# [Provided information]
***
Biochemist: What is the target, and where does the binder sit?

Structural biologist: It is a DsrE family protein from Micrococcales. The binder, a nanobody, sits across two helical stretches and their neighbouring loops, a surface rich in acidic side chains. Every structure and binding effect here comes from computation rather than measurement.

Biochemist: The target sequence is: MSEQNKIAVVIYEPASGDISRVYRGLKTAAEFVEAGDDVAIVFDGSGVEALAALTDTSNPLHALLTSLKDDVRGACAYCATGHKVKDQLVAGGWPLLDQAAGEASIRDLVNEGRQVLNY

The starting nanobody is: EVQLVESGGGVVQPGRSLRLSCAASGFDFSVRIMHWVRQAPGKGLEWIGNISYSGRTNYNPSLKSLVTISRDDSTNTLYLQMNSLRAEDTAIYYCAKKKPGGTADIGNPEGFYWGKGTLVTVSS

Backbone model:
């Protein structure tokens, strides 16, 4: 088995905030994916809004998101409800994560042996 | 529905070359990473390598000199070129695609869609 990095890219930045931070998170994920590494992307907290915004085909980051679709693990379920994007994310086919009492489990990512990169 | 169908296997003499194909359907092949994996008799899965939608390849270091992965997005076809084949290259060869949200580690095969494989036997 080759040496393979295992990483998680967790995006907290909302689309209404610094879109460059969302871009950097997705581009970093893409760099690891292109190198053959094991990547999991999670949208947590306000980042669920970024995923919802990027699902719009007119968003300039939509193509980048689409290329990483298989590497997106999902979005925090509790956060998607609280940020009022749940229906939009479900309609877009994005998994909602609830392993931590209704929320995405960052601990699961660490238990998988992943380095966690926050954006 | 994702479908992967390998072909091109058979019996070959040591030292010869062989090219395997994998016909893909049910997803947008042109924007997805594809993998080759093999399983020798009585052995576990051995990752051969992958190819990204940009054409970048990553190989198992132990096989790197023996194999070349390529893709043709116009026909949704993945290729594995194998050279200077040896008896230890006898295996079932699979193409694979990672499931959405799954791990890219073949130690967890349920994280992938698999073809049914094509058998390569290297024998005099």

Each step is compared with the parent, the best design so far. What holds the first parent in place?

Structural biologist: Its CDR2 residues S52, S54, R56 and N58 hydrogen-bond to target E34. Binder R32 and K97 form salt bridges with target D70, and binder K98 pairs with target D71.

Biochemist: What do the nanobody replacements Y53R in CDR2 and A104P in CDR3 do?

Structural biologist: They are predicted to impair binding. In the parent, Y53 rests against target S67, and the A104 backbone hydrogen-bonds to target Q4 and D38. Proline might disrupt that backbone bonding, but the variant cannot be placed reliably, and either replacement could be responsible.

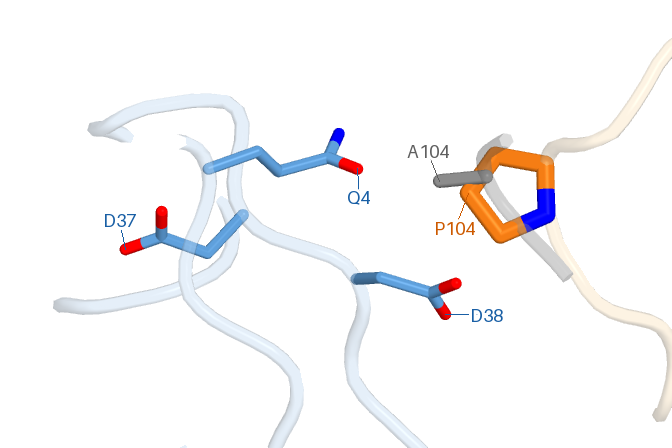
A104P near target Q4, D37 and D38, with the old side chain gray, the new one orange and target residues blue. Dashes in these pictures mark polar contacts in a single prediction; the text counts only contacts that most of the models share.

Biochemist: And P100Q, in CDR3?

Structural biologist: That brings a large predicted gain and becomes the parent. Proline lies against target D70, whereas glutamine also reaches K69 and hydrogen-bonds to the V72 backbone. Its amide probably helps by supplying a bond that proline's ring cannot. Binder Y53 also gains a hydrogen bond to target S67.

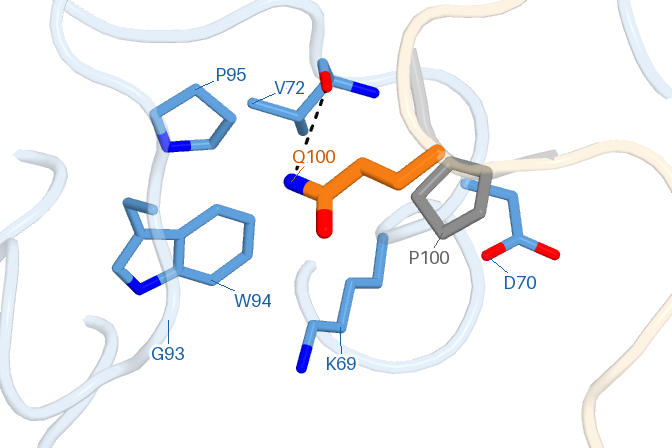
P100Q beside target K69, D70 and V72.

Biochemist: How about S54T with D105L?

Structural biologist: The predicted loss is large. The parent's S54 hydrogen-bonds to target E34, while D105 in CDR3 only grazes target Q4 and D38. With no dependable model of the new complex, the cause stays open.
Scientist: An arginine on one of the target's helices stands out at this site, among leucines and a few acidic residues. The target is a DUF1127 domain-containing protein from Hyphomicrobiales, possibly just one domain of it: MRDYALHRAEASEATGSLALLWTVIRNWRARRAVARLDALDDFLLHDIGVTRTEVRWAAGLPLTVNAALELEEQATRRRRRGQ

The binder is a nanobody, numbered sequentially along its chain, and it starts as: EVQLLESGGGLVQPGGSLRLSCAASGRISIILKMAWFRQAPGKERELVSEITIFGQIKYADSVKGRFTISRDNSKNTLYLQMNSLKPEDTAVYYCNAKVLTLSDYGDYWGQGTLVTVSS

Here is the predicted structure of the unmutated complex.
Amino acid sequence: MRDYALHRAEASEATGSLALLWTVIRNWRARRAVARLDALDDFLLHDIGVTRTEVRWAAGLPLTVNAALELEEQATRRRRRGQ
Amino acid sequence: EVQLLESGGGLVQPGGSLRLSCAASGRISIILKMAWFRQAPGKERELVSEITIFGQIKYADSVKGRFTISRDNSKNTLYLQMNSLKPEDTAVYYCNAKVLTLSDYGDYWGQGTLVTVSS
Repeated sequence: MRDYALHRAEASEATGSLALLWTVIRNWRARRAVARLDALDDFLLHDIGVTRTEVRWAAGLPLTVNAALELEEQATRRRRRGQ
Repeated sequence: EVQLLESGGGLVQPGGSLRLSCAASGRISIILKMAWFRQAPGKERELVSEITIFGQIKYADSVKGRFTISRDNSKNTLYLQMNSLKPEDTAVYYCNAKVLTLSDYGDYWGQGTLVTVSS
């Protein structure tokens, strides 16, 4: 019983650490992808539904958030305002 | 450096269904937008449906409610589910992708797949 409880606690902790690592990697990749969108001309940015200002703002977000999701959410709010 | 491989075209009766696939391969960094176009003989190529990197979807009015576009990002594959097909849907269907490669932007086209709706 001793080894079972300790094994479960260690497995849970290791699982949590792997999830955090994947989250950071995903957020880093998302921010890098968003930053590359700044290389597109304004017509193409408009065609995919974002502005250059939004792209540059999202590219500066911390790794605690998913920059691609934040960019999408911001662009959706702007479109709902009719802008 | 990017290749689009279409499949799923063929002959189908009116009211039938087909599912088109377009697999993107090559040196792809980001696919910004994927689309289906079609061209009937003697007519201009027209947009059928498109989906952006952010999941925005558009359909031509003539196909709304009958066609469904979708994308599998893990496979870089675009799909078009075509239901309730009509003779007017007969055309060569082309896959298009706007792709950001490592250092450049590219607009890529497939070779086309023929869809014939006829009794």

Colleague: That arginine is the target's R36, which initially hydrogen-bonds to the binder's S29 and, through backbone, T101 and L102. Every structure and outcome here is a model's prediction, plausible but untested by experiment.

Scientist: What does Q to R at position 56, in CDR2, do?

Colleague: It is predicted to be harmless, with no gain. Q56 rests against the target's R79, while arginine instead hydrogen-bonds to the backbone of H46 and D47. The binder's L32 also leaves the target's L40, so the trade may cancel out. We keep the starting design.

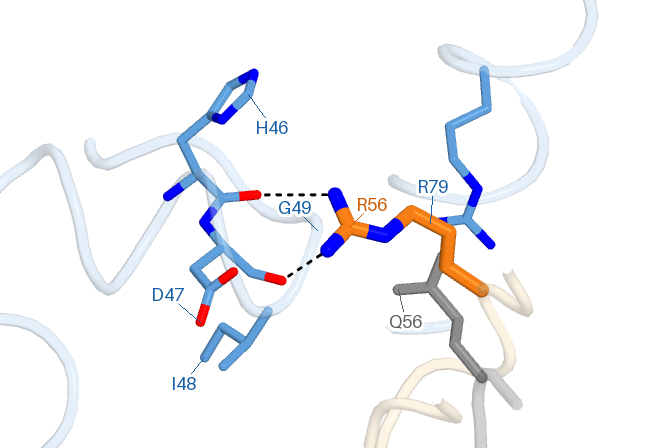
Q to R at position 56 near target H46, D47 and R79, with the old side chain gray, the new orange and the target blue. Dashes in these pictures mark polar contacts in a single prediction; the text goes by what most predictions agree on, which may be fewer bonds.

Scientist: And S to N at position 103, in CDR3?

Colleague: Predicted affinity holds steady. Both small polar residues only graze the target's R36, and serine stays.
***
# [Your objective]
After locating the line that contains "Biochemist: The target", please copy exactly every line from the start of the records through it, and nothing else.

# [Exercise solution]
Biochemist: What is the target, and where does the binder sit?

Structural biologist: It is a DsrE family protein from Micrococcales. The binder, a nanobody, sits across two helical stretches and their neighbouring loops, a surface rich in acidic side chains. Every structure and binding effect here comes from computation rather than measurement.

Biochemist: The target sequence is: MSEQNKIAVVIYEPASGDISRVYRGLKTAAEFVEAGDDVAIVFDGSGVEALAALTDTSNPLHALLTSLKDDVRGACAYCATGHKVKDQLVAGGWPLLDQAAGEASIRDLVNEGRQVLNY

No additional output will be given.